We connect donors to learning resources and ways to support community-led solutions. Learn more about us.
Giving Compass' Take:
• Vox's podcast discusses if the Canadian government's child poverty benefit program (that gives parents money each month) is successful.
• How should our government respond to child poverty? How can funders work to break cycles of poverty?
• Here are five myths about welfare and child poverty.
Natasha Razouk has lots of piercings, and her skin is decorated with tattoos: gargoyles, fairy wings, diamonds, stars, and spades.
In August 2019, she also had four rose tattoos. She was a heroin addict for seventeen years, and she gets a rose for every year that she stays sober — though in August, she’d actually been sober for five years, not four.
“The first year that I was clean, I didn’t do it, because for me the first year ... it was easier,” she explained, “Not that it wasn’t hard, but I was surrounded. I was structured. I was very followed.”
Natasha went got clean after she had her daughter Scarlett, who is now 7.
Scarlett is very different from her mother. On this day, she was wearing her hair in a perky ponytail, and lots of pink.
“She’s a lot more girly than I was,” Natasha said, laughing. “She loves to dance. She loves music. She loves to sing.”
But differences in taste aside, the two were clearly very close.
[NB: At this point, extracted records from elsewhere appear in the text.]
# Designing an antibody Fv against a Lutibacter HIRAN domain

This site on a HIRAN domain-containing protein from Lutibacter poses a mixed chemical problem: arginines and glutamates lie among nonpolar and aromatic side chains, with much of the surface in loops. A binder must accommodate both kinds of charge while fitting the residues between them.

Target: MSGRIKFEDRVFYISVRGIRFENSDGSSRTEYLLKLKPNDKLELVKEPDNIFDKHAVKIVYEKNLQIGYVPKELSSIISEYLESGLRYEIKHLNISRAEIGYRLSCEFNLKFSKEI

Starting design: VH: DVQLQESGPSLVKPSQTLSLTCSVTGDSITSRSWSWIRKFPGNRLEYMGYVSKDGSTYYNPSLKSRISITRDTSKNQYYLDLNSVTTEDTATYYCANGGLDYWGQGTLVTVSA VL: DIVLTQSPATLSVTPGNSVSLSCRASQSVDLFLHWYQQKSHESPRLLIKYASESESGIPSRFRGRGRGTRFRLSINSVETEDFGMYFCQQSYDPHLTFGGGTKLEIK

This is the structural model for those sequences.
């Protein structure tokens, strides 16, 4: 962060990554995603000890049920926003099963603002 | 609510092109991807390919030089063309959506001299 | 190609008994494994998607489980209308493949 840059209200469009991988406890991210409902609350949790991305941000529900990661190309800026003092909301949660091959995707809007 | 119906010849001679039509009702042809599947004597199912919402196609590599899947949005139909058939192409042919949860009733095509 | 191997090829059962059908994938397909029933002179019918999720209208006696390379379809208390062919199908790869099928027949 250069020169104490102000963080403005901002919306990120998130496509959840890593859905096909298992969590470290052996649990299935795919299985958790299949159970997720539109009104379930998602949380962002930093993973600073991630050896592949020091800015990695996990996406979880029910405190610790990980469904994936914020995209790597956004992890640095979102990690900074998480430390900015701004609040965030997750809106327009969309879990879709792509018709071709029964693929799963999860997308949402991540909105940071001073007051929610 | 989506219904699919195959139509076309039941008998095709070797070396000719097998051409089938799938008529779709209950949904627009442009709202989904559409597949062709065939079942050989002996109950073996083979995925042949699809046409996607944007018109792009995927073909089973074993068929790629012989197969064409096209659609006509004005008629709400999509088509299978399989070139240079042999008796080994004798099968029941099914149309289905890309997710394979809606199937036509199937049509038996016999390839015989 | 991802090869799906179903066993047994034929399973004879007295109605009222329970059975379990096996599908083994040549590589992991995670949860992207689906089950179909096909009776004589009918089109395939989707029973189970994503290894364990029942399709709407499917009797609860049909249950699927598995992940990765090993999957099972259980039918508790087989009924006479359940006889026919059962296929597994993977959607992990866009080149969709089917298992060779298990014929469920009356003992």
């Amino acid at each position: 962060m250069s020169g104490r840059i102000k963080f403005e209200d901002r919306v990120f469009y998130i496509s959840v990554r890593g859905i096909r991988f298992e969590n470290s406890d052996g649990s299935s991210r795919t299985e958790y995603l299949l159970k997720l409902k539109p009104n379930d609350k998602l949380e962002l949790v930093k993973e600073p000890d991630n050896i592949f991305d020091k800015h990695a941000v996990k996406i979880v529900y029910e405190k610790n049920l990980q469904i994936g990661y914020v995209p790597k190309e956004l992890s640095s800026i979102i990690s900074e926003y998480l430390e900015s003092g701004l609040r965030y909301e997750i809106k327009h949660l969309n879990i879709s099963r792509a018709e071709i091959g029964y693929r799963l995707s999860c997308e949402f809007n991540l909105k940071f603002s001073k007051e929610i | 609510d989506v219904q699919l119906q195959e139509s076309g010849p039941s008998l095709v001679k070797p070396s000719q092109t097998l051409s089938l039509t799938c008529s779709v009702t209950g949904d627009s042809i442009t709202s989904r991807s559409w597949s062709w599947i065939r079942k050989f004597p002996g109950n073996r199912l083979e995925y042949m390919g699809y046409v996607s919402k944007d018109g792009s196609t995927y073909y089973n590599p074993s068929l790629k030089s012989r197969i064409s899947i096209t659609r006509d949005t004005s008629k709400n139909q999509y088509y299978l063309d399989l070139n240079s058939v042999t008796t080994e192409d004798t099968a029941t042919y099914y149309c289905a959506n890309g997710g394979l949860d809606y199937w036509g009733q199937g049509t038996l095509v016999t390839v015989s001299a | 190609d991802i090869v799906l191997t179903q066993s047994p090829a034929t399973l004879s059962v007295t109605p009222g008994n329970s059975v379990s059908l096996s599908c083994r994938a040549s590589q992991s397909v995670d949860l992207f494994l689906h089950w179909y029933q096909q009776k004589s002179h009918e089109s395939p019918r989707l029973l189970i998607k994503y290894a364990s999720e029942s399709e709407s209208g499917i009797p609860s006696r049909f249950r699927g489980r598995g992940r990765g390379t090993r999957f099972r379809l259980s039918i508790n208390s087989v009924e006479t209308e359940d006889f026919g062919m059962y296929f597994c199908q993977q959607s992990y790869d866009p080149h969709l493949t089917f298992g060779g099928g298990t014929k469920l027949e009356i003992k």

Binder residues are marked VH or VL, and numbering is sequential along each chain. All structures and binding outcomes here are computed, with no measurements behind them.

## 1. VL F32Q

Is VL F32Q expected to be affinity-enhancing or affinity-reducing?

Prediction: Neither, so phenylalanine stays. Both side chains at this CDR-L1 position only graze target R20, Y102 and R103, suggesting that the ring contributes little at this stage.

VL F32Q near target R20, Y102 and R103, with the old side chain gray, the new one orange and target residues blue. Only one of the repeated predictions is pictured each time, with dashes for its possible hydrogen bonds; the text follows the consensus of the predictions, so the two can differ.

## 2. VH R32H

During our interview, Natasha helped her daughter with a bouncy ball she’d made as at a nearby booth, and they laughed together as it bounced around.
The booth was part of a back-to-school fair at a charitable organization in Montreal. Kids could make bouncy balls, but they also got free winter boots, free backpacks, and a free set of school supplies: glue and colored pencils and erasers and notebooks. Even a lunchbox.
That was definitely helpful for Natasha. But it didn’t come close to covering all the costs of raising her daughter. Kids are expensive, after all. They need clothes and food and health care and day care and any number of other costly things.